Below are some records. How many of their lines contain the string "most"? Give the number only.

■ ■ ■

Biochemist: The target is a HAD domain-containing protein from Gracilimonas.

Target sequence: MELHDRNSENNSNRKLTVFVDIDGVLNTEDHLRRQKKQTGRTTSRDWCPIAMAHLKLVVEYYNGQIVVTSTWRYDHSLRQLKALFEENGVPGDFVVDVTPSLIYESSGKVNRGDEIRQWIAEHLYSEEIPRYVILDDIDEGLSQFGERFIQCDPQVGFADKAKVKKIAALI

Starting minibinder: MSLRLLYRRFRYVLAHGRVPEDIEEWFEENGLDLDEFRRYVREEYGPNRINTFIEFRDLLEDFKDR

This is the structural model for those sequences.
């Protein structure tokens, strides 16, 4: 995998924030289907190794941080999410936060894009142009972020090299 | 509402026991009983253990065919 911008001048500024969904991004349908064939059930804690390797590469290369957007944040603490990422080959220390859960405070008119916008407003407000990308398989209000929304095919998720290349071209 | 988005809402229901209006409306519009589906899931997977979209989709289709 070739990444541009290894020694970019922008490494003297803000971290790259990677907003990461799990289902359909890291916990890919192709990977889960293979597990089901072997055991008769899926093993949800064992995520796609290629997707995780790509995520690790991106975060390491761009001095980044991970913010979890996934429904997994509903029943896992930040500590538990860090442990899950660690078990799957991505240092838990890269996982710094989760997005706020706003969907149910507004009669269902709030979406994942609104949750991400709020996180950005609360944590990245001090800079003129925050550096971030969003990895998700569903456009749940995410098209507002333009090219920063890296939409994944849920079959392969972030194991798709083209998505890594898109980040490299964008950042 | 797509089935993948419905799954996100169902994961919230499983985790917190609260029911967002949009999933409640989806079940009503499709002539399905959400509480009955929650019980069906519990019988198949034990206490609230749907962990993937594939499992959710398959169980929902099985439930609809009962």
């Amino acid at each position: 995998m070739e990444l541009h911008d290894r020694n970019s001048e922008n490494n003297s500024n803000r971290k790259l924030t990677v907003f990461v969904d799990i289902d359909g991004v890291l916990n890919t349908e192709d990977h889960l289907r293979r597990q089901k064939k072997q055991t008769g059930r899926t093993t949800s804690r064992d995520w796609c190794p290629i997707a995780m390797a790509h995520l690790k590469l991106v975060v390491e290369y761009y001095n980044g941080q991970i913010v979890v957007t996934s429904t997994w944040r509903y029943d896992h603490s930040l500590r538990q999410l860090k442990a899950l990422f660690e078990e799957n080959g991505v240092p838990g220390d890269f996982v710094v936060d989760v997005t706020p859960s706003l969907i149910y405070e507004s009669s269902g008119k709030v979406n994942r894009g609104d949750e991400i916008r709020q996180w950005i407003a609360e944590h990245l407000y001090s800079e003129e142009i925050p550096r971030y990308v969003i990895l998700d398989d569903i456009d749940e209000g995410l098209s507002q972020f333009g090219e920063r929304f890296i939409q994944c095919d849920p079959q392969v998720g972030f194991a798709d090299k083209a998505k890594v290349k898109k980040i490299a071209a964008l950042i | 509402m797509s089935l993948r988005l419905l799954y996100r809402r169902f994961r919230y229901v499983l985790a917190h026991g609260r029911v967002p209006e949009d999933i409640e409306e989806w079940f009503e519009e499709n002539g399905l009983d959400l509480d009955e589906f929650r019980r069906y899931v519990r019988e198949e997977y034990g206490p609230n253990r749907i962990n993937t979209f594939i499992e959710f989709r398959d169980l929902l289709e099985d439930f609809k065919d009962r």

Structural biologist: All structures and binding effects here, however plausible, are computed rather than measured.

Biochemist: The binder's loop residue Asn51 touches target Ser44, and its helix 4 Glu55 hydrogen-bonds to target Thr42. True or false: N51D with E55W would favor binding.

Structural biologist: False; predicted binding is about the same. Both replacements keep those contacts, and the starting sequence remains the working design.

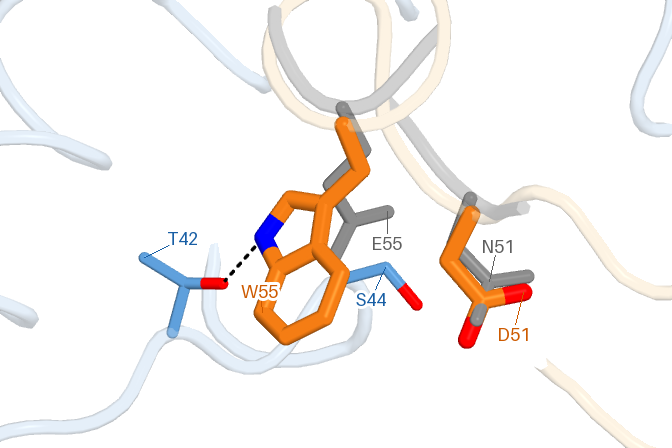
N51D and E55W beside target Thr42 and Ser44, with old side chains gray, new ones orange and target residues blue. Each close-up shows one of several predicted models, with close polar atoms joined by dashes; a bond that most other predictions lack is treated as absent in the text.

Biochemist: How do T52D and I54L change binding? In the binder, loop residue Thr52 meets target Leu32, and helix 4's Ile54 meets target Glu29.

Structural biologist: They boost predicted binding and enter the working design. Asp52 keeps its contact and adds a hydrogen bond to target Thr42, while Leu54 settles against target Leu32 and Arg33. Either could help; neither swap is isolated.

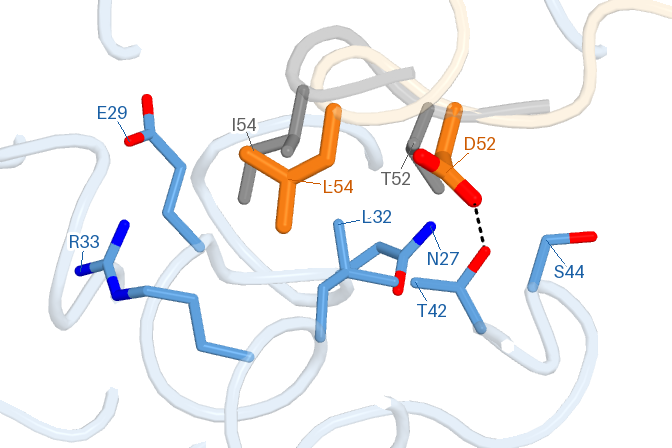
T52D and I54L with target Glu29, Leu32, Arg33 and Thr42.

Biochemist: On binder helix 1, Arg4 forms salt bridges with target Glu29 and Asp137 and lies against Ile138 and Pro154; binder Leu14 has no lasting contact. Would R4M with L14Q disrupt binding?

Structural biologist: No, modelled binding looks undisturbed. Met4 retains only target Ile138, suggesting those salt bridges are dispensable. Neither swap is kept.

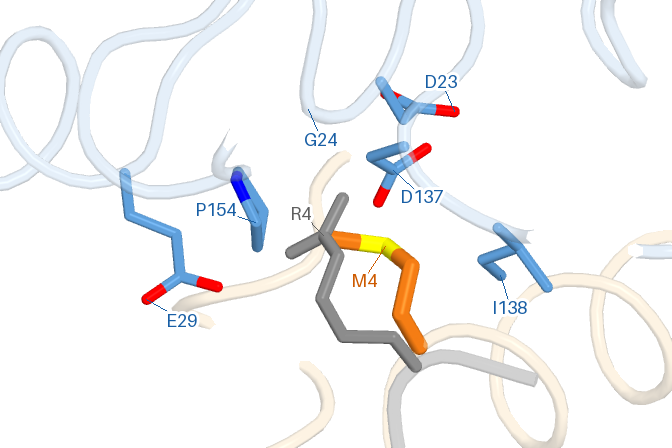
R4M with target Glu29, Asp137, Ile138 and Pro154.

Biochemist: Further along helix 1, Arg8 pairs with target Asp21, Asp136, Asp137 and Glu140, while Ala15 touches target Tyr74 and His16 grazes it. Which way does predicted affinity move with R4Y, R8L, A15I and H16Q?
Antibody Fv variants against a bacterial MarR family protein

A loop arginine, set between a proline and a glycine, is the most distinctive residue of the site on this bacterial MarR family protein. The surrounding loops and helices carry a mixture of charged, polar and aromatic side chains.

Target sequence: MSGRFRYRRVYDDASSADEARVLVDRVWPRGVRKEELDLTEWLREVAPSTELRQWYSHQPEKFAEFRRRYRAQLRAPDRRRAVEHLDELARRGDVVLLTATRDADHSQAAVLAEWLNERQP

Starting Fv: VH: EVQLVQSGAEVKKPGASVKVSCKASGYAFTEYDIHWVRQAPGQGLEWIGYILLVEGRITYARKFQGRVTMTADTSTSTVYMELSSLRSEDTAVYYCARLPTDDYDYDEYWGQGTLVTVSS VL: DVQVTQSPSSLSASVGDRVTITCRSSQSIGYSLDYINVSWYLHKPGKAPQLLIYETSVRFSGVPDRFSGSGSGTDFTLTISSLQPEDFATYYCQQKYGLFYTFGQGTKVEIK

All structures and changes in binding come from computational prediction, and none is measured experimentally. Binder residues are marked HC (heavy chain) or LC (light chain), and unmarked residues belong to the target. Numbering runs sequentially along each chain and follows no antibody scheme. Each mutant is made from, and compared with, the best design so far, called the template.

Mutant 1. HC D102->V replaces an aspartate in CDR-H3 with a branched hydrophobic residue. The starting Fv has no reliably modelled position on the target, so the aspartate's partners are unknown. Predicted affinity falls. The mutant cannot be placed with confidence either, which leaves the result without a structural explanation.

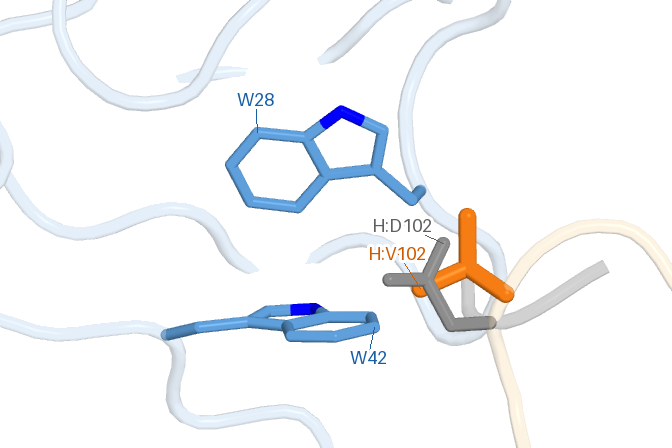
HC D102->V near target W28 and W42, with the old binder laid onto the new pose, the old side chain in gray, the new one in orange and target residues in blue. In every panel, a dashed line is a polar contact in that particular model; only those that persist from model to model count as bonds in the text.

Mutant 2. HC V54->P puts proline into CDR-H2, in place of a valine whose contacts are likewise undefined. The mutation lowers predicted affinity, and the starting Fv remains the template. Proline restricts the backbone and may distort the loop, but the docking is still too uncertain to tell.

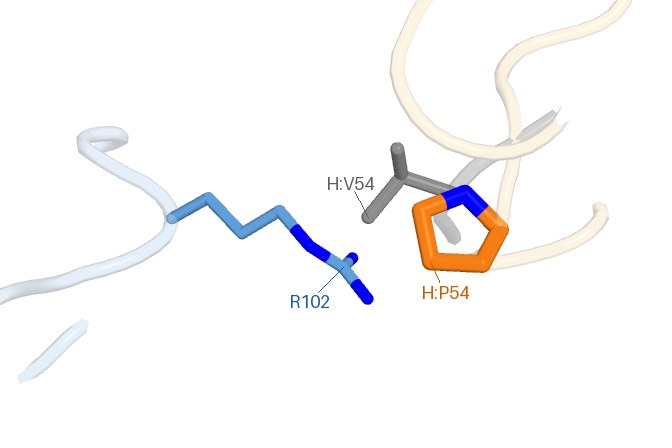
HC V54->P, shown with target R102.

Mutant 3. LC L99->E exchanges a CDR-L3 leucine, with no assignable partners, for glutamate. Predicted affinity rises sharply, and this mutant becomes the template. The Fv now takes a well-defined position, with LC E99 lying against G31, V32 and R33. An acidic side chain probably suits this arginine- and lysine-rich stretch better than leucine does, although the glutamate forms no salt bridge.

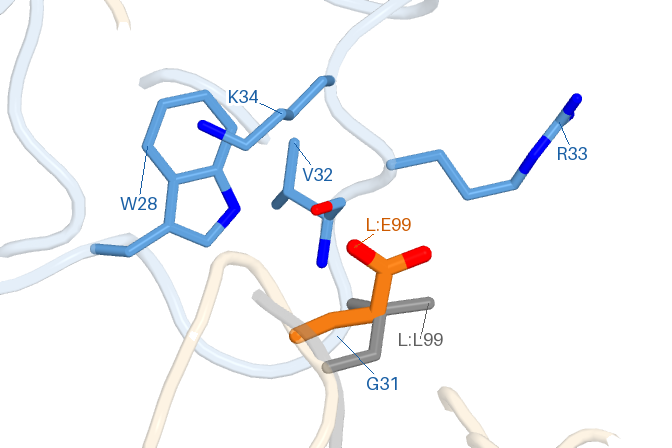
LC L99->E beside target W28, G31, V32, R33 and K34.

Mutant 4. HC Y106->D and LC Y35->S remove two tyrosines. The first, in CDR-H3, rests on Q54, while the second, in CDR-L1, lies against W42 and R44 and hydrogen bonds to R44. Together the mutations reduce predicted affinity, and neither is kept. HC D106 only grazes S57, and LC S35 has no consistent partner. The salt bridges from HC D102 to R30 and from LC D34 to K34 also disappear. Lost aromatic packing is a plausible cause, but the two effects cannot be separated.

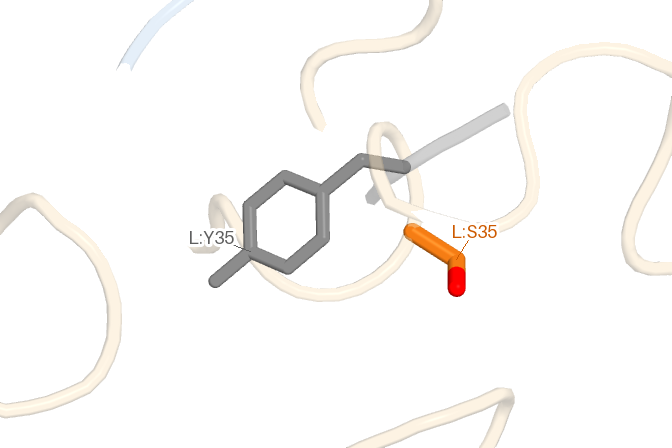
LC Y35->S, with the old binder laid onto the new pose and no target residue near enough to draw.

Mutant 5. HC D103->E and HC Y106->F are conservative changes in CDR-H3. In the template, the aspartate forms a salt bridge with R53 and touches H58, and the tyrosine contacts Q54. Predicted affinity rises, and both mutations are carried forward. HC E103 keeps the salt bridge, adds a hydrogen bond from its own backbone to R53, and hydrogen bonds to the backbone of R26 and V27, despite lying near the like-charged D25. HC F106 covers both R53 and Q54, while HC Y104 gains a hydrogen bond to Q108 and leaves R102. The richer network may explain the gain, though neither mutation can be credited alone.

■ ■ ■

#### Result for this exercise
2